Relative second bounded cohomology of free groups

TL;DR

This paper computes the relative second bounded cohomology of free groups with respect to subgroups, establishing a criterion for non-triviality based on subgroup index and embedding properties.

Contribution

It provides a precise characterization of when the relative second bounded cohomology is non-trivial for free groups and describes its structure via isometric embeddings.

Findings

H_b^2(\Gamma,H;\mathbb{R}) is non-trivial iff H has infinite index in \\Gamma

The cohomology space contains an isometric embedding of a direct sum of defect spaces

The result links subgroup index to the structure of bounded cohomology in free groups.

Abstract

This paper is devoted to the computation of the space $H_b^2(\Gamma,H;\mathbb{R})$, where $\Gamma$ is a free group of finite rank $n\geq 2$ and $H$ is a subgroup of finite rank.
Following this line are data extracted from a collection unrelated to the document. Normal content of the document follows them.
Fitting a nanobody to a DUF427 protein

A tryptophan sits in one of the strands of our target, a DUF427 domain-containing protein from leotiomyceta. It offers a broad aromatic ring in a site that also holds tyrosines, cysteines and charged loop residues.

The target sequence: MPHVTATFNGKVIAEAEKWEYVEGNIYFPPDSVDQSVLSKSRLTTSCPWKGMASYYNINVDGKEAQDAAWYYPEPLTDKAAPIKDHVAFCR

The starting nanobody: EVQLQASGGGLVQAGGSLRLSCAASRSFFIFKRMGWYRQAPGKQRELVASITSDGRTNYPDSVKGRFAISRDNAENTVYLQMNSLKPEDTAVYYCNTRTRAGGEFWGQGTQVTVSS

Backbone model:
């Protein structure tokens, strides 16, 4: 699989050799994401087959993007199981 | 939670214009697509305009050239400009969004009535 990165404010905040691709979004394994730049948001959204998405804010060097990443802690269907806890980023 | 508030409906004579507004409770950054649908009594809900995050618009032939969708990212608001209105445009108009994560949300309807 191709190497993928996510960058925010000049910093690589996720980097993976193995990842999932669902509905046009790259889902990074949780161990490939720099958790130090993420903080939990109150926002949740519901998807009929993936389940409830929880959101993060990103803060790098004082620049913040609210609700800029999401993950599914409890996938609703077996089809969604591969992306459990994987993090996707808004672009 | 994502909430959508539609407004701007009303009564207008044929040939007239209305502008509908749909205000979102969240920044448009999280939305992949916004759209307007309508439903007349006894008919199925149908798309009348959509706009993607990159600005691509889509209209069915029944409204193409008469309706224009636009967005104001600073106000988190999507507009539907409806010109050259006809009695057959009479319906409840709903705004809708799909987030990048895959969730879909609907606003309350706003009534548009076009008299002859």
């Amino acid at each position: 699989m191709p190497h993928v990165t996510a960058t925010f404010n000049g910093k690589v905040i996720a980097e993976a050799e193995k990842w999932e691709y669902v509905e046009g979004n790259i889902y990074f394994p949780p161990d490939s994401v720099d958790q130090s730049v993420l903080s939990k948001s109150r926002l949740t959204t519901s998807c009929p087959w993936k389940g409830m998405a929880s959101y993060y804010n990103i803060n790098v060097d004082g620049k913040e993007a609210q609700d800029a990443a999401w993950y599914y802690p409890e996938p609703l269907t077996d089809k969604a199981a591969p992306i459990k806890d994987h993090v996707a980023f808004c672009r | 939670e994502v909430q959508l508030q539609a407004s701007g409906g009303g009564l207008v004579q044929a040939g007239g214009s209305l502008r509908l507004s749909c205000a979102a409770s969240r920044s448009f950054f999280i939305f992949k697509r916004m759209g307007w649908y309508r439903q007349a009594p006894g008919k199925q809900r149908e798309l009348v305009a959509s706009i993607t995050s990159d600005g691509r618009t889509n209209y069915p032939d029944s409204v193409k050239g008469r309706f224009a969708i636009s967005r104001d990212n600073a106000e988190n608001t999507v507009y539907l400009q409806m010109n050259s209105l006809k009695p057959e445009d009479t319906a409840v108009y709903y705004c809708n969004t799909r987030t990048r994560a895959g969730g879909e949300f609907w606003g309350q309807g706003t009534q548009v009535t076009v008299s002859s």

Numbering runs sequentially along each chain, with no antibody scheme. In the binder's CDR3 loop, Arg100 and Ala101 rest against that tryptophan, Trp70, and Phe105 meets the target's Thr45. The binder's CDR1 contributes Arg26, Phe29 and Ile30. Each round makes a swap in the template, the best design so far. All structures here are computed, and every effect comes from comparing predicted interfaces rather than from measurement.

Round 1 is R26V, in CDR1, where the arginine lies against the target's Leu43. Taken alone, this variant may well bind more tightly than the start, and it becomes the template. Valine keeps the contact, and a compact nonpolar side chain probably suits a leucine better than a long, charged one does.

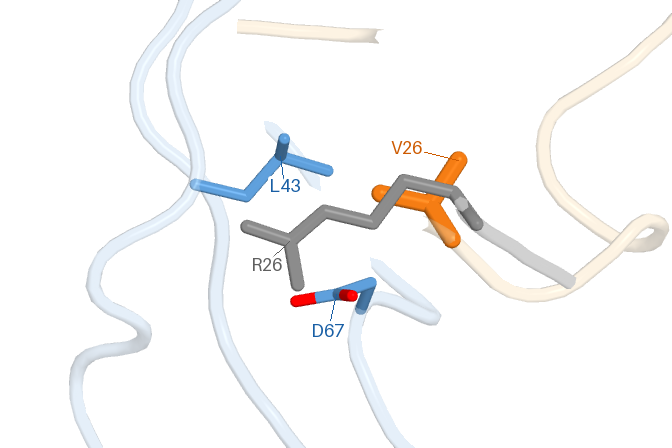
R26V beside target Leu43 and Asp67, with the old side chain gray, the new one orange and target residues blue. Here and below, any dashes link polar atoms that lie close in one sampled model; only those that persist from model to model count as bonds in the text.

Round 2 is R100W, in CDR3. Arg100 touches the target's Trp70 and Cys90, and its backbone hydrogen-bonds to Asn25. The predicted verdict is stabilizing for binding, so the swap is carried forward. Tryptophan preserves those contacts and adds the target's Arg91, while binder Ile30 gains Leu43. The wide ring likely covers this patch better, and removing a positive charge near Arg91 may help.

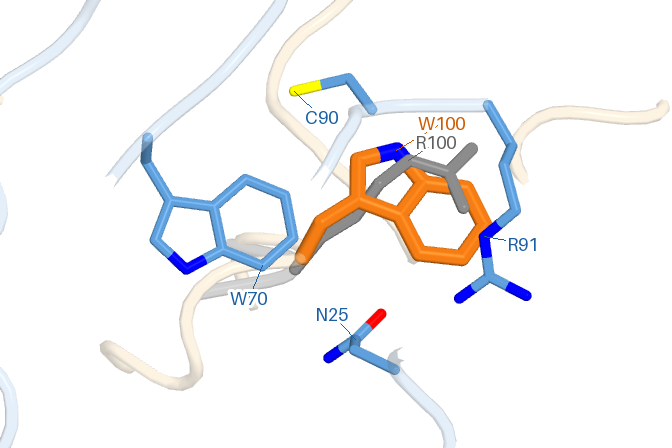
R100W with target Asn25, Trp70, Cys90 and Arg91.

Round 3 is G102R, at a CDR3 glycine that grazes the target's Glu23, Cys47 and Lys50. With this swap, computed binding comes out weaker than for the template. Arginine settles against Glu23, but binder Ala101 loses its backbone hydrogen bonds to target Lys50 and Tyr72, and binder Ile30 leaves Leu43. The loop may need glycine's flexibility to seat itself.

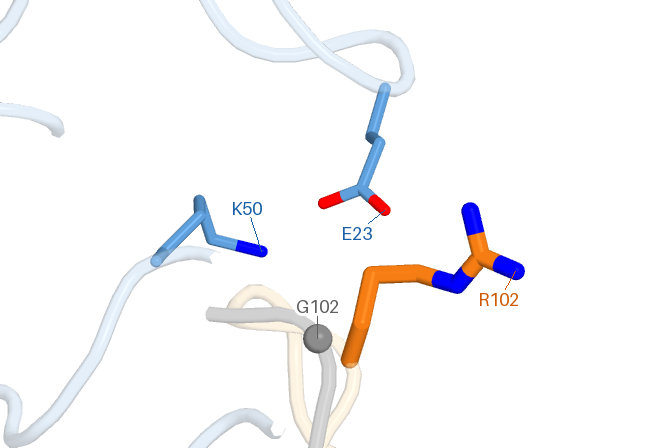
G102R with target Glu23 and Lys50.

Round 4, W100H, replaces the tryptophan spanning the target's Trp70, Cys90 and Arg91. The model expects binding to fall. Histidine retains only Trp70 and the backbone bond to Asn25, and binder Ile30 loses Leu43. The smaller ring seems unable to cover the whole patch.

More precisely we prove that $H$ has infinite index in $\Gamma$ if and only if $H_b^2(\Gamma,H;\mathbb{R})$ is not trivial, and furthermore, if and only if there is an isometric embedding $\oplus_\infty^n\mathcal{D}(\mathbb{Z})\hookrightarrow H_b^2(\Gamma,H;\mathbb{R})$, where $\mathcal{D}(\mathbb{Z})$ is the space of bounded alternating functions on $\mathbb{Z}$ equipped with the defect norm.